Bölgedeki gelişmelerin ardından Suriye ve Irak topraklarında kontrol edilemeyecek bir alan ortaya çıktığına dikkati çeken Kurtulmuş, muhaliflerin silahlandırılması, eğit-donat sistemiyle ilgili farklı görüş ayrılıklarının bulunduğunu anlattı.

Farklı bölge ülkelerinin Suriye siyaseti konusunda farklı noktalara kanalize olduğunu dile getiren Kurtulmuş, "Avrupa Birliği başka bir yerde durdu, Avrupa'nın içindeki ülkelerde kendi aralarında farklı görüşler oldu. Amerika Birleşik Devletleri ve Rusya çok farklı noktalarda durdular. Bütün bunların sonucu olarak da Suriye'de beş yıl içerisinde giderek artan bir şiddet, giderek terör örgütlerinin artık bir cenneti haline geldi diyebileceğimiz bir Suriye ortaya çıktı. Çok açık söylüyorum Irak'ın işgaliyle birlikte başlayan süreç olmasaydı IŞİD meselesi olmazdı ve bunun sonucu olarak da mesela bugün PYD ile karşı karşıya kaldığımız bir Kuzey Suriye sorunu var. Suriye'nin kuzeyinde bir ayrı devlet oluşumuna zemin hazırlayacak olan bu süreçler ortaya çıkmazdı diye düşünüyorum. Bu eleştiriler çerçevesinde ortaya konulmuş bir görüştür." değerlendirmesinde bulundu.

Kurtulmuş, "Sonuçta bu bizim tek başımıza önleyebileceğimiz bir iş değildi, bunun da altını çizmek isterim. Aslında hiçbir ülkenin de tek başına burada bir çözüm üretebilme kabiliyeti, imkanı yoktu, ne yazık ki böyle bir perspektifi de yoktu." ifadelerini kullandı.

Bölgedeki durumu Afganistan'ın işgalinden sonraki duruma benzettiğini dile getiren Kurtulmuş, eğer Afganistan işgal edilmemiş olsaydı El-Kaide'nin de ortaya çıkmayacağını söyledi.

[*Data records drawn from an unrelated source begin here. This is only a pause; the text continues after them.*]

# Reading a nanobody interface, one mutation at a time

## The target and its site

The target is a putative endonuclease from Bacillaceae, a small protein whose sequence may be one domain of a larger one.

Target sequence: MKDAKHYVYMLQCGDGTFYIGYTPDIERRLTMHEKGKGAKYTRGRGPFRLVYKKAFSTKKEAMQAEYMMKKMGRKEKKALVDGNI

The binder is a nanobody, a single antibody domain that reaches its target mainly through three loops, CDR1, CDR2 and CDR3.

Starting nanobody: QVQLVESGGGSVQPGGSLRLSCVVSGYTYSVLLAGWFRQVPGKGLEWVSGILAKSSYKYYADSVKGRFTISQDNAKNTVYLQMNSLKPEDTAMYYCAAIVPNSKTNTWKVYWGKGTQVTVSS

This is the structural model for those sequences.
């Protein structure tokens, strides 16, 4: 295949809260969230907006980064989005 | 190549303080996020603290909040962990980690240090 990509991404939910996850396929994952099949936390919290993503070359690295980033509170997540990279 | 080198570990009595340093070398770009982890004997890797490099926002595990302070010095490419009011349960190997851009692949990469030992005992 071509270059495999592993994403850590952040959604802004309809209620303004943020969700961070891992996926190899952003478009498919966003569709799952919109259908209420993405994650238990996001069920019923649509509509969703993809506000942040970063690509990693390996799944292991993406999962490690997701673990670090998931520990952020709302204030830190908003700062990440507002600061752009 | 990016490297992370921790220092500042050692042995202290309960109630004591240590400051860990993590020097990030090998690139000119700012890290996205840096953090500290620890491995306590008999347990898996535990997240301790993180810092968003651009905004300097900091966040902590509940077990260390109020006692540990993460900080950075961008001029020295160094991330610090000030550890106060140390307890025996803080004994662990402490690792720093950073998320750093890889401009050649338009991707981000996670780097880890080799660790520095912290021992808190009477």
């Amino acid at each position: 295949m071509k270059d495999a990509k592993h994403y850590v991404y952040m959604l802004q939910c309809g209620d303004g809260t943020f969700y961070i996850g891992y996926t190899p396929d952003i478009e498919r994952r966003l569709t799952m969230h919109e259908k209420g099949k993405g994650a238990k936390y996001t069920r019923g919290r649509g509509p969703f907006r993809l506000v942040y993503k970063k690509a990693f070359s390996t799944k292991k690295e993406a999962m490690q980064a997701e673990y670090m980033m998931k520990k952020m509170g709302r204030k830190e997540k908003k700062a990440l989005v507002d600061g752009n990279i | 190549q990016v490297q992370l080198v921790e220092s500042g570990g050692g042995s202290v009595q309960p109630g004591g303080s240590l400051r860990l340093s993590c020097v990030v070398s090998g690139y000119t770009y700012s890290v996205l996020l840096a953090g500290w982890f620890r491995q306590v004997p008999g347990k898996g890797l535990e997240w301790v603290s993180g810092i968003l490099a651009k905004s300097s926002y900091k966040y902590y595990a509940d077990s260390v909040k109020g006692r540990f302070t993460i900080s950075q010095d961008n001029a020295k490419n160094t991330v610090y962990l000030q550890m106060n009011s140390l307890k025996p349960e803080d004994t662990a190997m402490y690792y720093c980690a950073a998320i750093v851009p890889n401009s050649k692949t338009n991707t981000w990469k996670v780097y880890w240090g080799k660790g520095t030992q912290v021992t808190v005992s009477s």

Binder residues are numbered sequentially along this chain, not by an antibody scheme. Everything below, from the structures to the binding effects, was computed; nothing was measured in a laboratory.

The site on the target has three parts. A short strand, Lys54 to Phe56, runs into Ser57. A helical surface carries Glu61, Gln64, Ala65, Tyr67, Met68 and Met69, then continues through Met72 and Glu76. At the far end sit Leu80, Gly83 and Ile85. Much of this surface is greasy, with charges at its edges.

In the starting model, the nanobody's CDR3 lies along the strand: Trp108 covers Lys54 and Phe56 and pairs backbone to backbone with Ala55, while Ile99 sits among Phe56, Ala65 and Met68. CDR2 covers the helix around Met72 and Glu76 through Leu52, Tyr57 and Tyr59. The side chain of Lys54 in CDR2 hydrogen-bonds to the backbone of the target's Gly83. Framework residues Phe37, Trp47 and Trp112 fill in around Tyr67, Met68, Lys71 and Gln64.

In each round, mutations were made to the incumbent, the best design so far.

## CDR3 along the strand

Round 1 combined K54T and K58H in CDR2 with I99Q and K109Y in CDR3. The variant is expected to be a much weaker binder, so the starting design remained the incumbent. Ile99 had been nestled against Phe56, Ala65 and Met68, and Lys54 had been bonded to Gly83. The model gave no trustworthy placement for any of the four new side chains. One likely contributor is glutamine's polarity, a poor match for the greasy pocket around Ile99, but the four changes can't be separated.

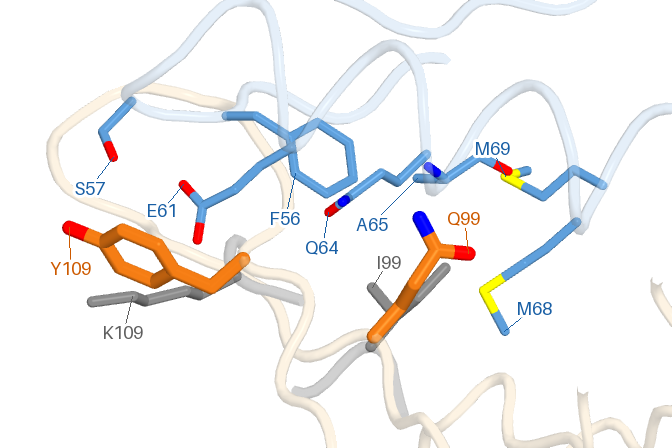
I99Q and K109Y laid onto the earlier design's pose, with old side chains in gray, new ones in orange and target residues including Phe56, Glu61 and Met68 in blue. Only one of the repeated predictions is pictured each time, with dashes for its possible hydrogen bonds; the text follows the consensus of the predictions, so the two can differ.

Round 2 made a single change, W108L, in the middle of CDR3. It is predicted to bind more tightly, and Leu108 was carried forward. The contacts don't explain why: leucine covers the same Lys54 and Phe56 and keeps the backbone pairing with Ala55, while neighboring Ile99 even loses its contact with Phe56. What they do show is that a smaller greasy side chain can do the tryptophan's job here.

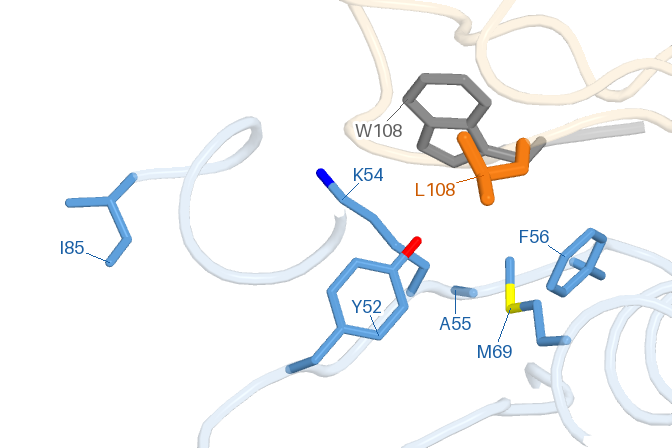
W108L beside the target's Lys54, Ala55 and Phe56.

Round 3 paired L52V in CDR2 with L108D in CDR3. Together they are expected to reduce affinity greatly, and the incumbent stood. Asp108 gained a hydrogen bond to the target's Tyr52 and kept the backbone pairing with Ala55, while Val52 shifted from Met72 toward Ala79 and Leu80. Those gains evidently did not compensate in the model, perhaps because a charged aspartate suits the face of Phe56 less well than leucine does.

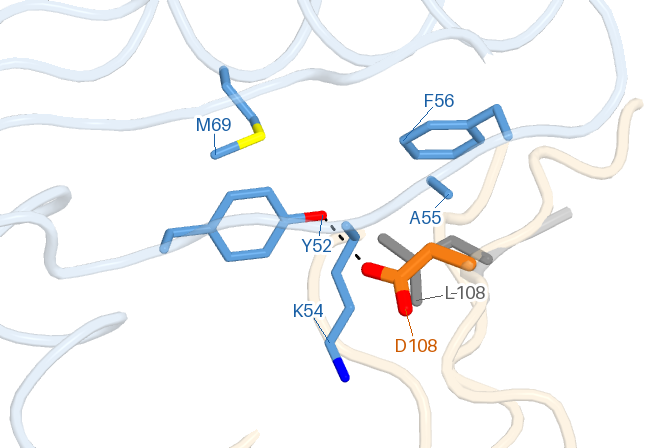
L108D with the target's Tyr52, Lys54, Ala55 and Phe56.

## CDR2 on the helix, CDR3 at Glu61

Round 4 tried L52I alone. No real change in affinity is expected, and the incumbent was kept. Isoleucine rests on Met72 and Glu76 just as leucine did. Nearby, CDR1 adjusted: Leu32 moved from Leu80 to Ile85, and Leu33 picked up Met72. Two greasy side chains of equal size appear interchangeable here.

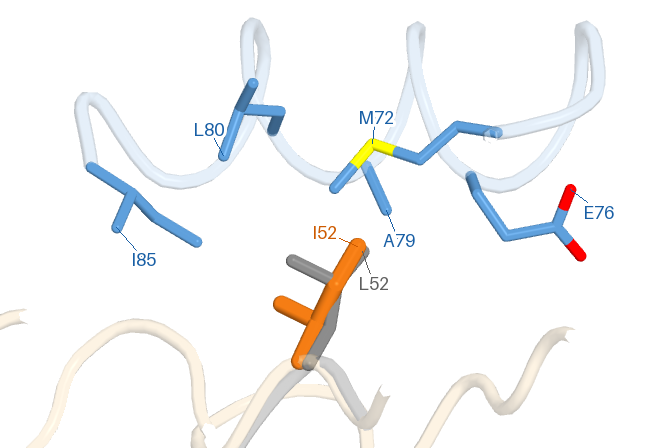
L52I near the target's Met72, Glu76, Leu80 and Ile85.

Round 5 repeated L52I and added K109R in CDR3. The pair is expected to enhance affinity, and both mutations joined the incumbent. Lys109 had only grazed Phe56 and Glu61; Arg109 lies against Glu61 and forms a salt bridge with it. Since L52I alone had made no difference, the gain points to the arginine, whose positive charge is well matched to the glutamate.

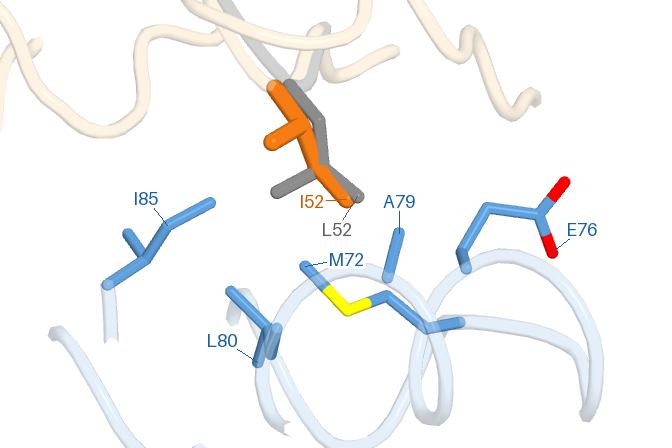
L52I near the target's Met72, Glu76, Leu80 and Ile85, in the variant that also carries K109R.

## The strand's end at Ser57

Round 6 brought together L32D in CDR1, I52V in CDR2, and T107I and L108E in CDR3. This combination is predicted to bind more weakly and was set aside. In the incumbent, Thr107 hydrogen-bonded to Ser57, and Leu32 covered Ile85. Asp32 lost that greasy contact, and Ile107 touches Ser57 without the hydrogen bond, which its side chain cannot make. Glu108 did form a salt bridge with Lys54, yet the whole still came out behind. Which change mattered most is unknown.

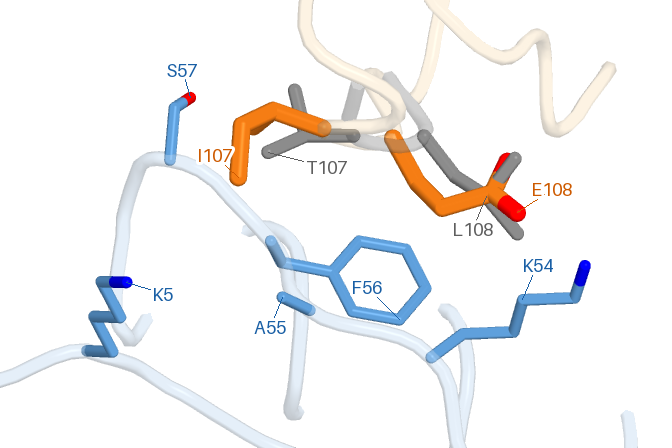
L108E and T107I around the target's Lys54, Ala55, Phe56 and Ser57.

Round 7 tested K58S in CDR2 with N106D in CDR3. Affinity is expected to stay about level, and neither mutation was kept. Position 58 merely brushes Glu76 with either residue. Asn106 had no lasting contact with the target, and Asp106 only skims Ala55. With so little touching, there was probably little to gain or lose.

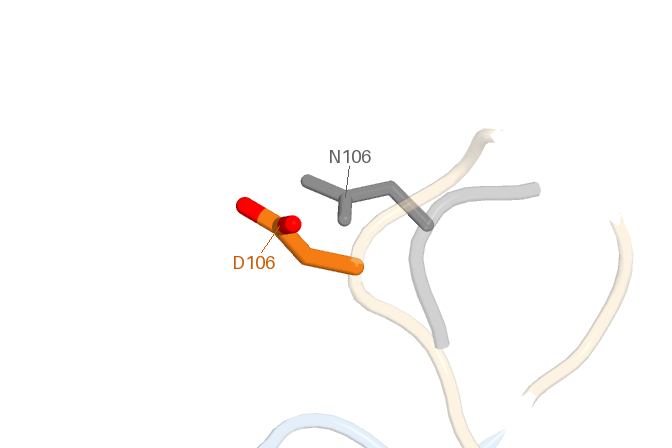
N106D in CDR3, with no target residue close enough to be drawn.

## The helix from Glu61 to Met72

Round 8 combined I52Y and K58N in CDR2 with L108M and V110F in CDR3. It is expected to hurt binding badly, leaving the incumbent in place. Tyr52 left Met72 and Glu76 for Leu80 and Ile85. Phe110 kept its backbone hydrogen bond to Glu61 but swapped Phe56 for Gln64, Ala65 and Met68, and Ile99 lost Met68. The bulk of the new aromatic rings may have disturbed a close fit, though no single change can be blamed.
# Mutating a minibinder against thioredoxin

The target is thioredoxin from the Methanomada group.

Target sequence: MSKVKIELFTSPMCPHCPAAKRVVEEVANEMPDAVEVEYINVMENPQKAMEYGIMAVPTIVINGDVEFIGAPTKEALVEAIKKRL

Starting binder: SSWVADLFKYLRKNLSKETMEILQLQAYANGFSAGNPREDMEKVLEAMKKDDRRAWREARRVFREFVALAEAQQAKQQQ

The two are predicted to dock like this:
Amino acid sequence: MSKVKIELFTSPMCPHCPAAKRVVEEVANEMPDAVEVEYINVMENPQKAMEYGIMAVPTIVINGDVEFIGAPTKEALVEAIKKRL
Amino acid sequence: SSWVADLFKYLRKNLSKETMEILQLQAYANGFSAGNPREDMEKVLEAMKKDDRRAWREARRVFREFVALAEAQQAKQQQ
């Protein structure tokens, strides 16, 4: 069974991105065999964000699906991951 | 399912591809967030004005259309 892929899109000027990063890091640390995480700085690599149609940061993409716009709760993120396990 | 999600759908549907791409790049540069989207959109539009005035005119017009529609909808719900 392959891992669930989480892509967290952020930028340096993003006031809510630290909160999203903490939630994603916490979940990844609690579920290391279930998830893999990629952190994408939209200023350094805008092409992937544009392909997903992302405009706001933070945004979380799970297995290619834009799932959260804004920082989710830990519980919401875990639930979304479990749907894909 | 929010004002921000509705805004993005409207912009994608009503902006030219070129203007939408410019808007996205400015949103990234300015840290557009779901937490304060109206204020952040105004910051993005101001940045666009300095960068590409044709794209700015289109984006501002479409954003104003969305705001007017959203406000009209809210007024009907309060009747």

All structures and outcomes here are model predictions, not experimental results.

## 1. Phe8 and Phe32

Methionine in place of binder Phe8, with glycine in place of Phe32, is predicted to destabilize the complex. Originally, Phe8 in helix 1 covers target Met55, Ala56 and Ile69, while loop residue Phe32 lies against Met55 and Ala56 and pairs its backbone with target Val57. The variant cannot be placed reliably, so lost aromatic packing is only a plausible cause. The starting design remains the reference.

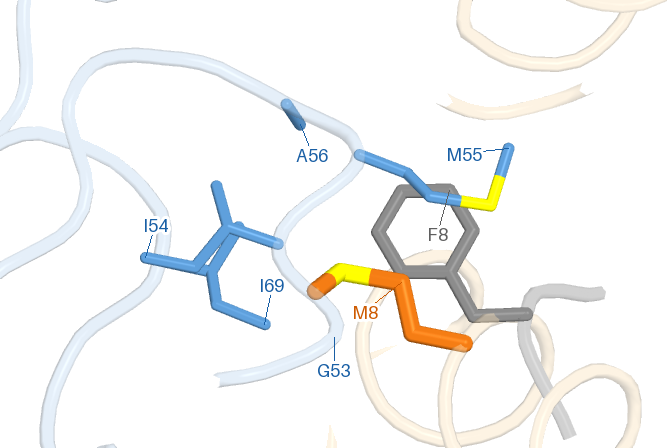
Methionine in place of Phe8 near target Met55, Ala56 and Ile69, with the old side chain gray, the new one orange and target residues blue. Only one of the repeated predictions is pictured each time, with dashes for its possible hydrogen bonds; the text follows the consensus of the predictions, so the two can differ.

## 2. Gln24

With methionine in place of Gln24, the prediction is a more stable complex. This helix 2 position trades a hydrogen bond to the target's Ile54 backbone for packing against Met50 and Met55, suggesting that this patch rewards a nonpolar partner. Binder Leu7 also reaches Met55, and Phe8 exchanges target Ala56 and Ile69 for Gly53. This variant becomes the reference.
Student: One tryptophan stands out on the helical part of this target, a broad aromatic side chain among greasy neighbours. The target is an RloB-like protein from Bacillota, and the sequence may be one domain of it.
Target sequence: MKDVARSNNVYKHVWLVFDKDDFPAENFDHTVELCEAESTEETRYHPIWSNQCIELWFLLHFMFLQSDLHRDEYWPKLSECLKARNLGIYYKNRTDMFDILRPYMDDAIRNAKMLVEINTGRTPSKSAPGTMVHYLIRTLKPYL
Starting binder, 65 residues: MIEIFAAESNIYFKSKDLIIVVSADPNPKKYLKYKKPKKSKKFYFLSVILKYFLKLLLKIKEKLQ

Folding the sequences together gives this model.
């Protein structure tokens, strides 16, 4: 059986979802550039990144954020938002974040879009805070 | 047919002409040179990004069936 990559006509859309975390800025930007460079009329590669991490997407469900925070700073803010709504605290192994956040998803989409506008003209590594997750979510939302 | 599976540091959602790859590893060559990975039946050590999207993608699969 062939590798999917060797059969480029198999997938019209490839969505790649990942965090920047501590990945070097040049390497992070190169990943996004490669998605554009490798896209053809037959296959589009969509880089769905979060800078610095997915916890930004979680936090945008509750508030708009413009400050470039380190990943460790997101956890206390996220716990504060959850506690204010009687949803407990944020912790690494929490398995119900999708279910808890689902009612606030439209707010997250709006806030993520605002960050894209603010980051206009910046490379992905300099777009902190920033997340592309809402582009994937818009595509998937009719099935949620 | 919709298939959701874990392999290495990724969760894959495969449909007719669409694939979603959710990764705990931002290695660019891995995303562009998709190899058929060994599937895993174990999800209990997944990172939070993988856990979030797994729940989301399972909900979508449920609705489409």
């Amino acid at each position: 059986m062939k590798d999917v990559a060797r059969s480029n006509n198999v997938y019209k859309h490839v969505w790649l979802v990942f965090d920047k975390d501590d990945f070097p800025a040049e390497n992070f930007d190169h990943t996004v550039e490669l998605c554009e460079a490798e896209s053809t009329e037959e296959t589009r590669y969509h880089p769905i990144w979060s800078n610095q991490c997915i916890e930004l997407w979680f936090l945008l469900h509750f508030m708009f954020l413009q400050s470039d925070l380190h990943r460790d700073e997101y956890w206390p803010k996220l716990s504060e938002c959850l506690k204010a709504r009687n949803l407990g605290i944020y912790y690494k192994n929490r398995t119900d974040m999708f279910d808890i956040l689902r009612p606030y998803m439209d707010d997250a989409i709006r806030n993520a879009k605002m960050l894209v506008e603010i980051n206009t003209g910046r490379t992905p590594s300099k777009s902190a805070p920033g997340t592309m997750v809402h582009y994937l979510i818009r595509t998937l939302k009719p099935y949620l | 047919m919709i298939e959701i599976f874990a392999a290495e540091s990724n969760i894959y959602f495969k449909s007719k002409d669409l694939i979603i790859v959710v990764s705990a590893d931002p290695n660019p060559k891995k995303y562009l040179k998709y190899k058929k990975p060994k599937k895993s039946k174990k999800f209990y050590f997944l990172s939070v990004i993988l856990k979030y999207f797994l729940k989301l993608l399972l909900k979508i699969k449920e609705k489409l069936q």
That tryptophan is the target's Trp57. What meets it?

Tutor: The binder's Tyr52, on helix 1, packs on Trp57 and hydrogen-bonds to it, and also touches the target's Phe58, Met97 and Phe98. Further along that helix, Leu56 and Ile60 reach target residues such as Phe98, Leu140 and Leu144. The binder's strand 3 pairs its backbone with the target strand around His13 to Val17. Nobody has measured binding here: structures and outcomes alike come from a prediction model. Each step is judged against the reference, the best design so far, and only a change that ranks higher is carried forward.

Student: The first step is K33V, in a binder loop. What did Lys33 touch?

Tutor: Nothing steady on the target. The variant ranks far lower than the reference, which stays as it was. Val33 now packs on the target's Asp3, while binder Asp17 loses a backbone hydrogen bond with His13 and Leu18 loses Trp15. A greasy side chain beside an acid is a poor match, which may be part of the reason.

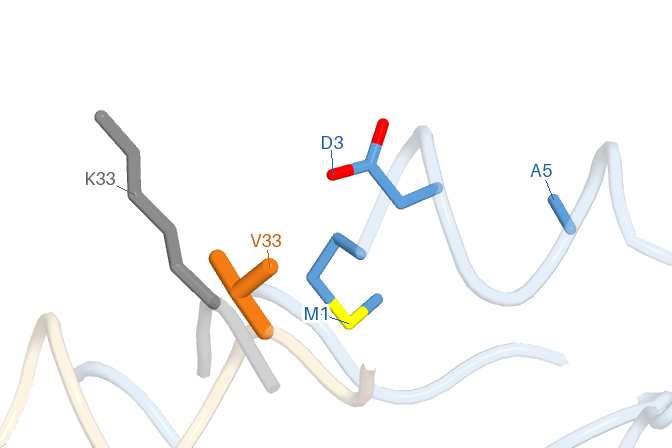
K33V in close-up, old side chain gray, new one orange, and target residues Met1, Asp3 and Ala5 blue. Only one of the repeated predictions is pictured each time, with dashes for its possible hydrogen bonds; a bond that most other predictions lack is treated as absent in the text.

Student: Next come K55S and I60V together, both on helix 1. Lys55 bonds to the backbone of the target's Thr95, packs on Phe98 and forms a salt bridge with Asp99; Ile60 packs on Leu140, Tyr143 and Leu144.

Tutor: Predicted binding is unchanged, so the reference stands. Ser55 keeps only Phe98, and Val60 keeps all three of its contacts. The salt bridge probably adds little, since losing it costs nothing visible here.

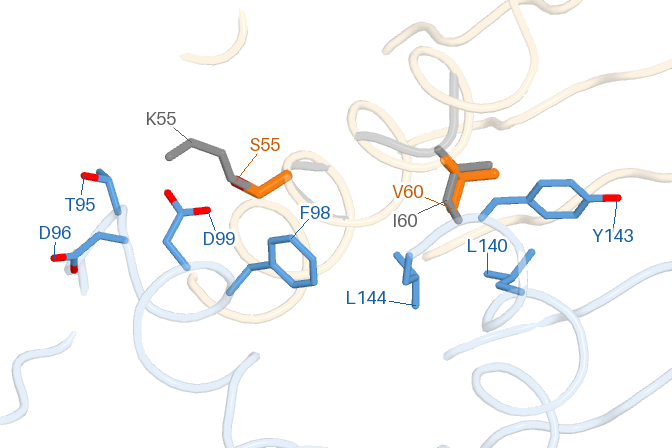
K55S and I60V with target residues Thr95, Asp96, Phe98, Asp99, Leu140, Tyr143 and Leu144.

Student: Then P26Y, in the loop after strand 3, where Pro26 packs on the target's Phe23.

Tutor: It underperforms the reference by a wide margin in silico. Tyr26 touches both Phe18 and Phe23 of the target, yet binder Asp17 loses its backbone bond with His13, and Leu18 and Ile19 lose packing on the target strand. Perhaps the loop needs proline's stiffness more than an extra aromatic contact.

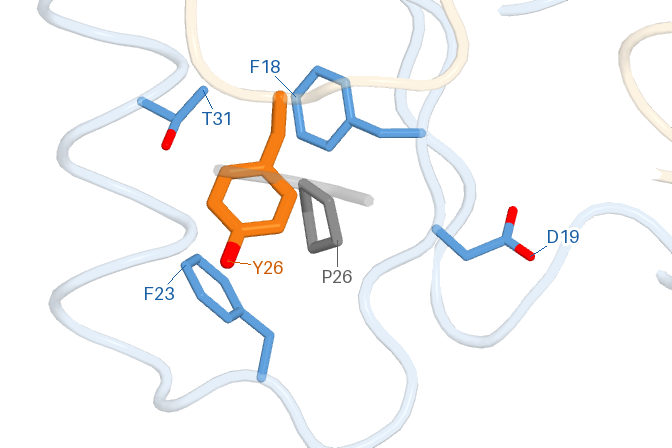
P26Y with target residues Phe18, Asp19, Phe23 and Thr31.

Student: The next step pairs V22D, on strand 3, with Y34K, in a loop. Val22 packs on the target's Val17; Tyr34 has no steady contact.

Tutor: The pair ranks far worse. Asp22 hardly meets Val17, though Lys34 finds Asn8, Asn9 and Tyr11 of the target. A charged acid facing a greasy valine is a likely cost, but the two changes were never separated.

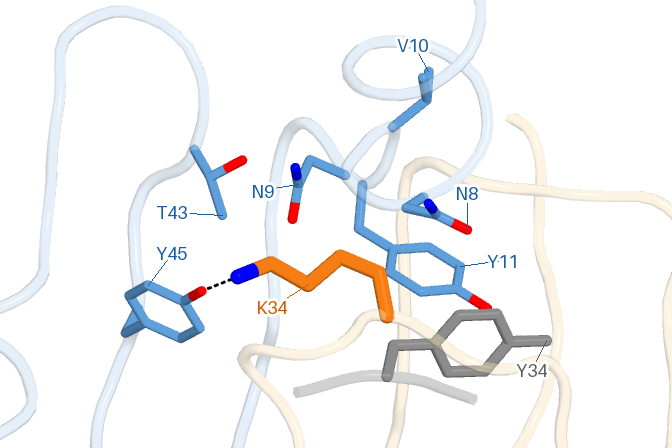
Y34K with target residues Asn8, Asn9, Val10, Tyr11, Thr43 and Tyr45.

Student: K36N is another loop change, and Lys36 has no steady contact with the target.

Kurtulmuş, "Aynı şekilde Irak işgali, Suriye'nin bu parçalanması, bu iç savaş olmasa bugün dünya bir IŞİD, DAEŞ teröründen bahsediyor olmayacaktı, Suriye şehir şehir, kasaba kasaba, köy köy bölünmüş olmayacaktı, maalesef oradan mesela sadece Türkiye ile ilgili değil Avrupa kıtasıyla da ilgili çok yoğun bir göçmen dalgası ve göçmen sorunu ortaya çıkmayacaktı. Türkiye'nin şehirlerini tehdit eden, işte Gaziantep'te gördük terör saldırıları belki bu şekliyle olmayacaktı, Suruç saldırıları olmayacaktı." diye konuştu.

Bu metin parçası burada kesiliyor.